RECORDS SUPPLIED section start

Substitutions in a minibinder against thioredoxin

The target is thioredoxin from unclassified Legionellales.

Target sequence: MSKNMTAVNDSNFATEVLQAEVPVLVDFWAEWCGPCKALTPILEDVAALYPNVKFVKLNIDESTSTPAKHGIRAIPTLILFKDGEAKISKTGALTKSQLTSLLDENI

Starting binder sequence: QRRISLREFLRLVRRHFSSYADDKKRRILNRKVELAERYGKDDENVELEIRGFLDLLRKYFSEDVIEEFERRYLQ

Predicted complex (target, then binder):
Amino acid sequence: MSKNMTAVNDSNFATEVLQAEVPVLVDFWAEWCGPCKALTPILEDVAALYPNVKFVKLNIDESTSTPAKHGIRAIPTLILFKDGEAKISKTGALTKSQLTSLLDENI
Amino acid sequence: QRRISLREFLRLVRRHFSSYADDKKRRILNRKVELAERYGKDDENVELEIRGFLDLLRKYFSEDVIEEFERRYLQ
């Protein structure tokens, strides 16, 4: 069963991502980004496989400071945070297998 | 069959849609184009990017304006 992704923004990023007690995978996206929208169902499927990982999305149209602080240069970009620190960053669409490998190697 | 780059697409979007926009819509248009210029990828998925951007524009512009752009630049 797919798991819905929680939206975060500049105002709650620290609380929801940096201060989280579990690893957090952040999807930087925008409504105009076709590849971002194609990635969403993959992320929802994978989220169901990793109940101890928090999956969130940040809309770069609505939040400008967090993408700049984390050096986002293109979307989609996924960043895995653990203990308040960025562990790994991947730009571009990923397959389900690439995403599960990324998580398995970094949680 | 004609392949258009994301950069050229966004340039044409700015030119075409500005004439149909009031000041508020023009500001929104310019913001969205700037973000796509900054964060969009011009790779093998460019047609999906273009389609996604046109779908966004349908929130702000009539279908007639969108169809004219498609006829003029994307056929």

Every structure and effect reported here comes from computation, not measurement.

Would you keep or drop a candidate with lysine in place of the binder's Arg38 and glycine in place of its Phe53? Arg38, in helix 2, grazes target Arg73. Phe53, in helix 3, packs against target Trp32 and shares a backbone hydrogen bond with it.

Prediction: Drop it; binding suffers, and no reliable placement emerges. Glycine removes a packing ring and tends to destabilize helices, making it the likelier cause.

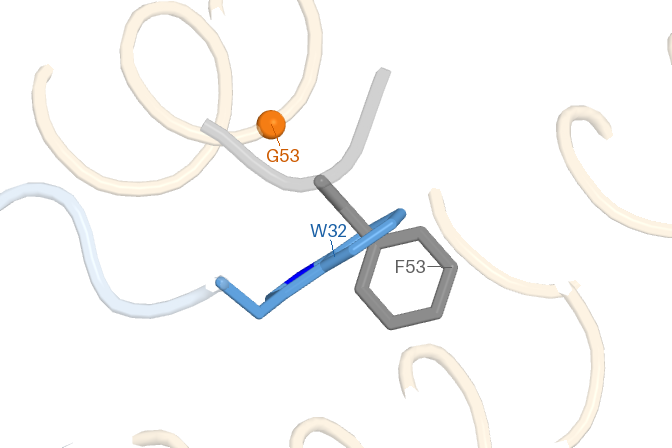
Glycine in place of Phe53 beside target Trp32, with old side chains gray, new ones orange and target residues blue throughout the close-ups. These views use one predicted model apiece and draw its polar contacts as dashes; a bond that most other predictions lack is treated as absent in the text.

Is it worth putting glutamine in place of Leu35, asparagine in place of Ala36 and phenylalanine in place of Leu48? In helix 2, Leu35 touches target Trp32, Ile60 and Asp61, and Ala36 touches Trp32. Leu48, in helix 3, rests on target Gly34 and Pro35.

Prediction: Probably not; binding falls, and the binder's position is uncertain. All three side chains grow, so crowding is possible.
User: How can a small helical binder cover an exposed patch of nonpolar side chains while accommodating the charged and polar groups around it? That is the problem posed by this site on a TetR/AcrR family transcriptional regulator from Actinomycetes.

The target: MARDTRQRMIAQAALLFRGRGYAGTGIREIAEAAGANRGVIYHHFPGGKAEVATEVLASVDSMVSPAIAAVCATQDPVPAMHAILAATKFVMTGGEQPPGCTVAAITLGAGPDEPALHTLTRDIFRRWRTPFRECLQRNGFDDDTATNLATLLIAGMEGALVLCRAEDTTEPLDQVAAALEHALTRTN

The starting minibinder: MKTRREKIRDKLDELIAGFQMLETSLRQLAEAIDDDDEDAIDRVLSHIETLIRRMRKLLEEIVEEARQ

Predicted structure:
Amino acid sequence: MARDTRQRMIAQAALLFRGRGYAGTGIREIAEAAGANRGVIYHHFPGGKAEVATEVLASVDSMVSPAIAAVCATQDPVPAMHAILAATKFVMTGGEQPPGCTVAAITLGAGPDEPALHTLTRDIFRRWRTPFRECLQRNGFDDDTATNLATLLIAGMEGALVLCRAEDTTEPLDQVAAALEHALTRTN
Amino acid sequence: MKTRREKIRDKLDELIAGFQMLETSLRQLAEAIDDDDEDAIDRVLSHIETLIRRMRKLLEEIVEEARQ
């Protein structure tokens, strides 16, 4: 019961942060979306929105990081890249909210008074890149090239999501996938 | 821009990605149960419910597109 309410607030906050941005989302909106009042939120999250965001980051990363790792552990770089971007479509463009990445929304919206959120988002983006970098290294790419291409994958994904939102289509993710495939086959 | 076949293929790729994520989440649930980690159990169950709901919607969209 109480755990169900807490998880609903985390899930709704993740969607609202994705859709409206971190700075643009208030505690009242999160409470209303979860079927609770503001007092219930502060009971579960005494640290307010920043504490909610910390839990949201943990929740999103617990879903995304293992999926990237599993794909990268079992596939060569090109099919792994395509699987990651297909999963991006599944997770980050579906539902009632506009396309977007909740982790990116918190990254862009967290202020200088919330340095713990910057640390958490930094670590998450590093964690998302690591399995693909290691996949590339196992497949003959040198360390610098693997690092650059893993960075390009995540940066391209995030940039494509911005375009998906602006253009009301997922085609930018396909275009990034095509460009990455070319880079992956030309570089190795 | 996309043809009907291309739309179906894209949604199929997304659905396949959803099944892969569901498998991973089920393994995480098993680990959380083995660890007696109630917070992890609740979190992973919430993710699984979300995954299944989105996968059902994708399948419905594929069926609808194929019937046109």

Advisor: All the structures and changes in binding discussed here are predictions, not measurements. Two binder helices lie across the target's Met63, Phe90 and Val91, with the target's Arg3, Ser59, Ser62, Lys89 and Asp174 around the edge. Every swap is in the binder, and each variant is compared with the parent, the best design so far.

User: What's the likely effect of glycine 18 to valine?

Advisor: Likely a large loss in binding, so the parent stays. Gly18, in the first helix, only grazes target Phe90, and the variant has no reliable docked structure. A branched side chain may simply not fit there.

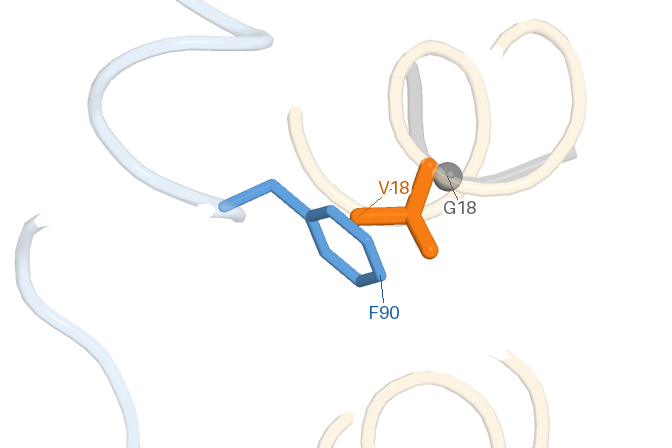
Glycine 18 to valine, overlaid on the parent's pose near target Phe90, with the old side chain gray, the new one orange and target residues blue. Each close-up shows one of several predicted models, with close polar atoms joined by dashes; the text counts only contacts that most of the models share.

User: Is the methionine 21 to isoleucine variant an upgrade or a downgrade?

RECORDS SUPPLIED section end

Please filter the listing down to lines that include the word "reliable".

Prediction: Drop it; binding suffers, and no reliable placement emerges. Glycine removes a packing ring and tends to destabilize helices, making it the likelier cause.
Advisor: Likely a large loss in binding, so the parent stays. Gly18, in the first helix, only grazes target Phe90, and the variant has no reliable docked structure. A branched side chain may simply not fit there.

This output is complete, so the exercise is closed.